UR借り上げ復興住宅訴訟について

UR借り上げ復興住宅に関する訴訟について、6月から再び和解協議を行ってきましたが、今月25日、誠に残念なことでありますが、裁判長の判断により和解協議が打ち切られました。対象者の皆様には、現在お住まいのところから徒歩数分のところにあるバリアフリー対応の市営住宅などを提示させていただき、転居時期についても体調に十分配慮することなどを説明させていただき、重ねて全員でなくても個別にでも和解できないか提案してきましたが、誠に残念ながらご理解をいただけませんでした。

和解協議は打ち切りとなりましたが、今後、対象者の皆様のご希望があれば、話し合いの場を設けたいと考えています。

常々申し上げていることですが、私は今も、市長選挙の前と変わらず、対象となる方々に寄り添った対応をしたいと考えています。一方で、「継続入居のみが解決策」と主張されると、それは行政の原則に鑑みて、受け入れられないといわざるを得ません。つまり、この対象者の方々だけに継続入居を認めますと、すでに転居された方々や、今後の転居をお約束いただいている方々との公平性が保てず、行政としては、とりえない選択肢と判断したところです。本件は、選挙前から、行政と住民の間で、例えるならば、糸がもつれてしまったような状態にあったと考えています。それは、単に制度上の問題だけでなく、感情の問題、気持ちの問題も大いに関係していると考えておりました。
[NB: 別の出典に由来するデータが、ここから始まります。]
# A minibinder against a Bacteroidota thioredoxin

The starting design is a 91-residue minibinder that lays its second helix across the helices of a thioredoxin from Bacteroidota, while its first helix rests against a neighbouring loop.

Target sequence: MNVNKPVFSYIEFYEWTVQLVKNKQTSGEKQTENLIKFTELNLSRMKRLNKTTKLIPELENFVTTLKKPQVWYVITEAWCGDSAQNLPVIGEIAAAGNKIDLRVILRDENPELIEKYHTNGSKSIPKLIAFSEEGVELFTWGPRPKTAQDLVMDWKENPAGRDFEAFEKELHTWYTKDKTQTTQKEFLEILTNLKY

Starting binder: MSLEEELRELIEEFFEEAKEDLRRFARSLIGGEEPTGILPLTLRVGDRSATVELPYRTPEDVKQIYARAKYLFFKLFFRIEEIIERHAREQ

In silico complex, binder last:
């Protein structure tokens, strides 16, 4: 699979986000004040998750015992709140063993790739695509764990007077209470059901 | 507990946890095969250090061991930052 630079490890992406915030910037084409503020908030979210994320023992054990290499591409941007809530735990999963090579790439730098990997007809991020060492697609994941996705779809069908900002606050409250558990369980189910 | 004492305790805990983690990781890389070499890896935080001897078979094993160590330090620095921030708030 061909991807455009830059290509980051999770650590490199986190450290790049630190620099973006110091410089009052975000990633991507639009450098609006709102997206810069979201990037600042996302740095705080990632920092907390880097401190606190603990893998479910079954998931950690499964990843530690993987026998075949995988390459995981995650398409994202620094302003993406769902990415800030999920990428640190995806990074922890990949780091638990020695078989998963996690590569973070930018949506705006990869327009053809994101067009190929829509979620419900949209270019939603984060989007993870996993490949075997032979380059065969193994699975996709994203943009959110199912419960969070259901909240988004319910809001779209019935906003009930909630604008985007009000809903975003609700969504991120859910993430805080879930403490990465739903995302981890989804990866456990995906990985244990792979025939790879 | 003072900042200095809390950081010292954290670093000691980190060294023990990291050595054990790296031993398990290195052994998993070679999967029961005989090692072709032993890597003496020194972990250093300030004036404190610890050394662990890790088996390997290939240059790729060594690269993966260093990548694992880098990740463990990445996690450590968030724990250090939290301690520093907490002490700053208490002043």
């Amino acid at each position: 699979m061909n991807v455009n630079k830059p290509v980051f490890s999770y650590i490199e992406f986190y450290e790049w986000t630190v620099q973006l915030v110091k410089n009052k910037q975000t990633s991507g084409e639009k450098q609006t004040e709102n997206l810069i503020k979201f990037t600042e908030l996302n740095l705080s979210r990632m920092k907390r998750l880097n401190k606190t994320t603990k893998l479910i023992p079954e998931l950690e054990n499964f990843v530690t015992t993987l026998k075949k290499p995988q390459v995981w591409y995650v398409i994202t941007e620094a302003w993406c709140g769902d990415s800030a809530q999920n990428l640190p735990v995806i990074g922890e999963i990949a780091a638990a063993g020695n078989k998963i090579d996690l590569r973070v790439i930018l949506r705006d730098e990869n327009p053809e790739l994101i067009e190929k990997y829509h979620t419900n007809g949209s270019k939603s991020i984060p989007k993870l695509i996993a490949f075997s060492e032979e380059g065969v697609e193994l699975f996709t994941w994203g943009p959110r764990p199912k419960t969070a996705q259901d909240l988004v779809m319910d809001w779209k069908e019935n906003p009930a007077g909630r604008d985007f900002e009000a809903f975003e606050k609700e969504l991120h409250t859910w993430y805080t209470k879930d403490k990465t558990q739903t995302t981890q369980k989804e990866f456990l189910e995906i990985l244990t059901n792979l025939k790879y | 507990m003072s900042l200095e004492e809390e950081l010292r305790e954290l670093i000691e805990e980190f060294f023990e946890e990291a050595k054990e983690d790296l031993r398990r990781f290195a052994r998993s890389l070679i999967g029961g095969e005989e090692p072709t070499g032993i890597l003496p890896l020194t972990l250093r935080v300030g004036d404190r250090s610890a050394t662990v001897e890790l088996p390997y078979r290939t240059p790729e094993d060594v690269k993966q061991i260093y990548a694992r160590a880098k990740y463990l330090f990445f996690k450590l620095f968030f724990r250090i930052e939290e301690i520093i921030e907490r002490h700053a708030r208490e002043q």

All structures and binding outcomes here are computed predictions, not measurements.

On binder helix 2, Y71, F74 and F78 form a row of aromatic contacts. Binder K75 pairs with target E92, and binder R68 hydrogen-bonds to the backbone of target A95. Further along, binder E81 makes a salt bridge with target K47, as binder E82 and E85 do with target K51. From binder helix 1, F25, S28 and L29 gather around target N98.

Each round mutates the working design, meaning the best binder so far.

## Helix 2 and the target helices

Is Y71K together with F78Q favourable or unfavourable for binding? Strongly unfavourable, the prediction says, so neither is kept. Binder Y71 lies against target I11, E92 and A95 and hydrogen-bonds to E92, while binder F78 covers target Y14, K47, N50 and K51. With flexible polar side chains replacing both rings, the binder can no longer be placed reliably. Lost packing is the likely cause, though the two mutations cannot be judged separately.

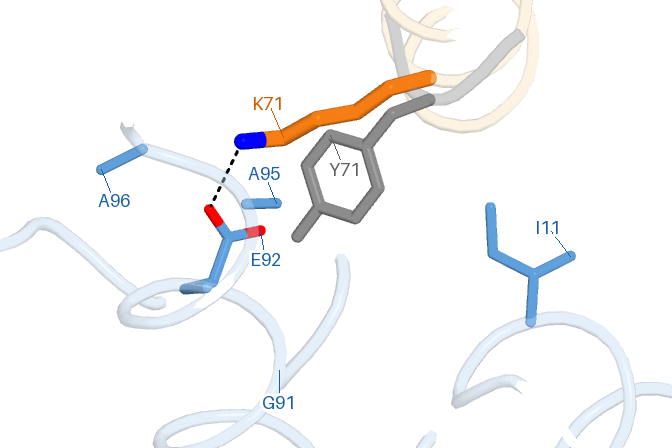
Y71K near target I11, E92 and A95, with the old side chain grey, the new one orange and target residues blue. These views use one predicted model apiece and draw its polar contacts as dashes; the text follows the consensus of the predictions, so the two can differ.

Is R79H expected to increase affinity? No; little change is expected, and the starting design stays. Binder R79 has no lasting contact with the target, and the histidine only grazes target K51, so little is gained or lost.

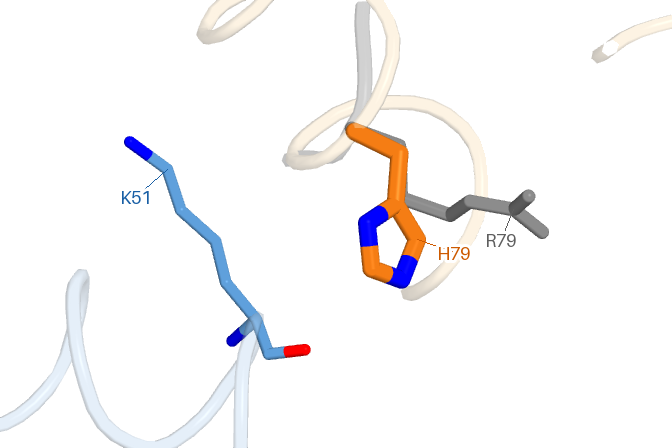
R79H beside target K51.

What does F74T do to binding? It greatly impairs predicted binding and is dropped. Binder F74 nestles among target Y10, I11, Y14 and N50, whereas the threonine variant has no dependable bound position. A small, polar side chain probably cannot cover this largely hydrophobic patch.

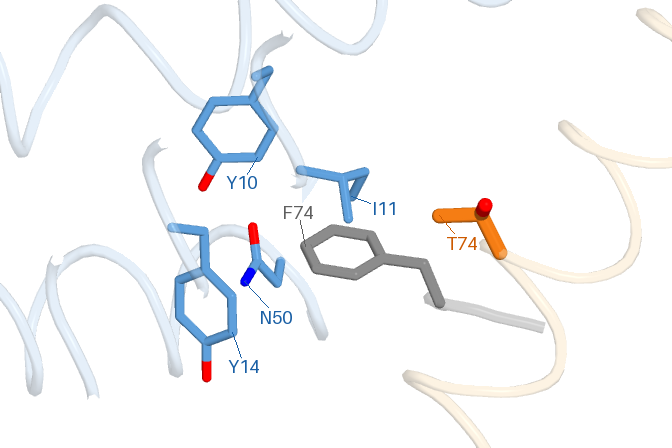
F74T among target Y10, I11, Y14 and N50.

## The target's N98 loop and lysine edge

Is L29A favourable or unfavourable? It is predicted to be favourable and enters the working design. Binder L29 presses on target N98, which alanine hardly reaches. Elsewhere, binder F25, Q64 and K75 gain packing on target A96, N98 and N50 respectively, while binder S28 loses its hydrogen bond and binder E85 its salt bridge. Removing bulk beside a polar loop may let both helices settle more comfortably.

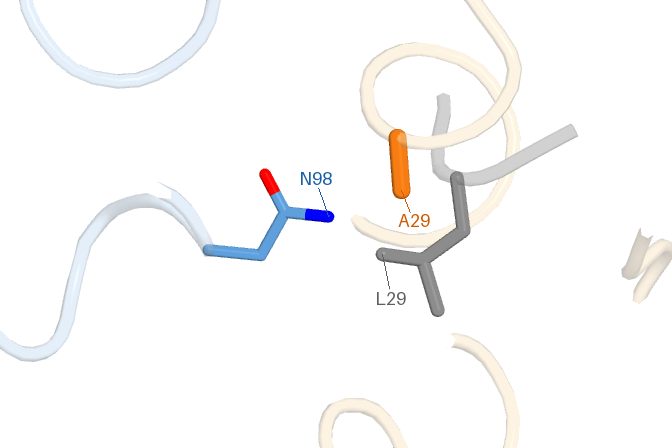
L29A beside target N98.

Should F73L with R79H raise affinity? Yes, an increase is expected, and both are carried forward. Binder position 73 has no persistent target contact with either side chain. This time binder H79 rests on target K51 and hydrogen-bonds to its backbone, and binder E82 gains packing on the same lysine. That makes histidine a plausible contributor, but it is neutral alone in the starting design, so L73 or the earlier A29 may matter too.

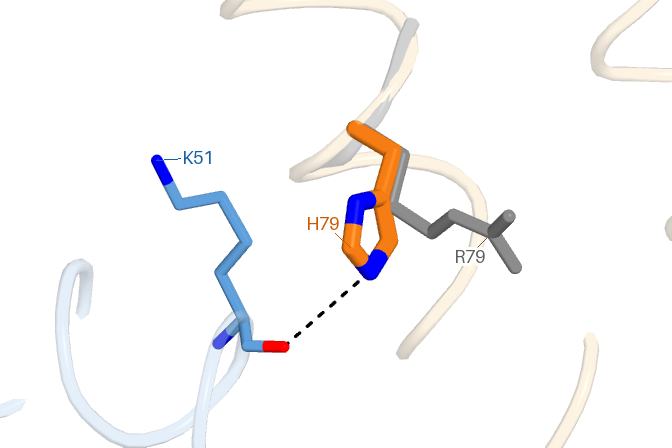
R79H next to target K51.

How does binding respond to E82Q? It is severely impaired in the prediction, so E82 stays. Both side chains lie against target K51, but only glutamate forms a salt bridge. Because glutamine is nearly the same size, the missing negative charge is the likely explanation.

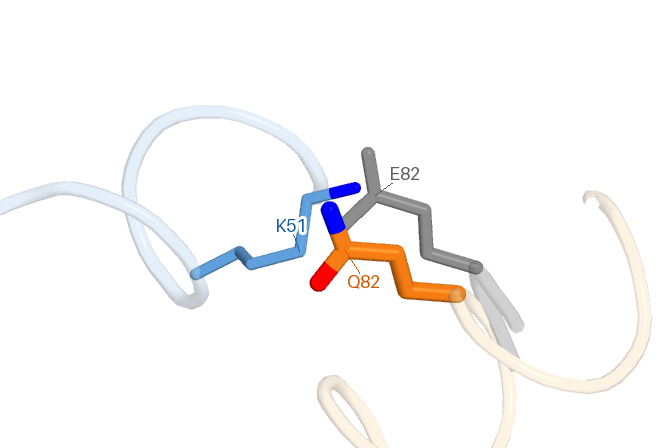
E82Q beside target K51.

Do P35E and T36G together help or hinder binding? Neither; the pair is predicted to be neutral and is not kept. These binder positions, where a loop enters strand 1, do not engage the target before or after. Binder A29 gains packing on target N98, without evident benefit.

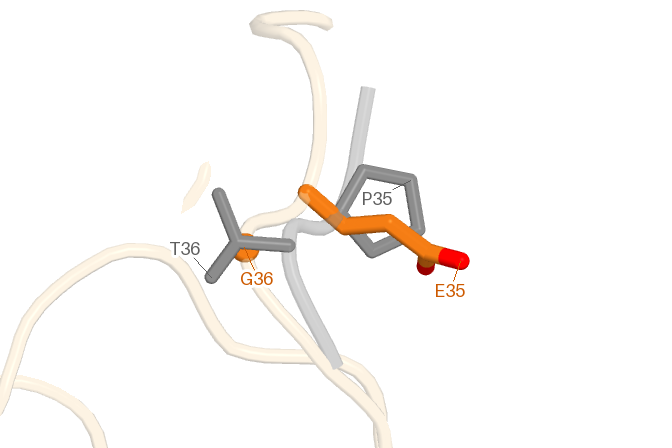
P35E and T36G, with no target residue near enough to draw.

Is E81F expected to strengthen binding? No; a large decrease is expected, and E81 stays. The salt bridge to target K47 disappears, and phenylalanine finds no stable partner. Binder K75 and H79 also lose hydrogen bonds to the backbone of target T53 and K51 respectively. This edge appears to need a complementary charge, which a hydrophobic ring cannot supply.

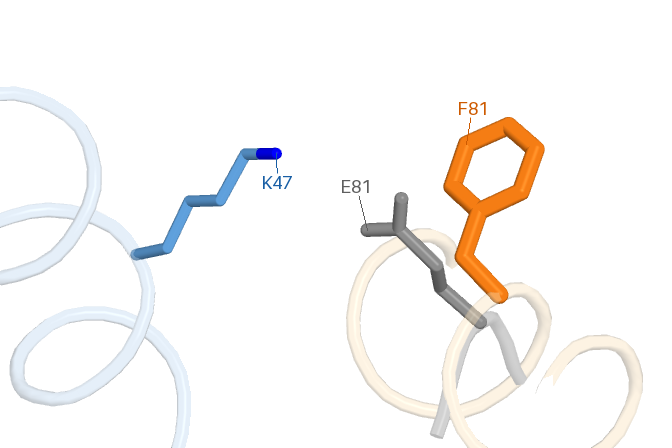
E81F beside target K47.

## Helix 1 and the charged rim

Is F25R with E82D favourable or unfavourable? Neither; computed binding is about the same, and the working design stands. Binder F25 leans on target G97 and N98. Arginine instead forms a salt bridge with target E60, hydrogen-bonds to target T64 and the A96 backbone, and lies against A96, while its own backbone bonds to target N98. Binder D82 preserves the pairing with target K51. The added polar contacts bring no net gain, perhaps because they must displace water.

よって、私としては、行政としてできうる範囲の中で、もつれた糸をどう解きほぐすか、そこに思いを馳せながら、直接対象となる方々と向き合い、解決策を模索してきました。その中で、今、この時点で市長のバトンを引き継いだ身として、取れる選択肢が限られているということも、とても重要な現実でもあります。さまざまなご意見やご批判等あることと存じます。そうしたことも含め、今後、市長として対応してまいりたいと存じます。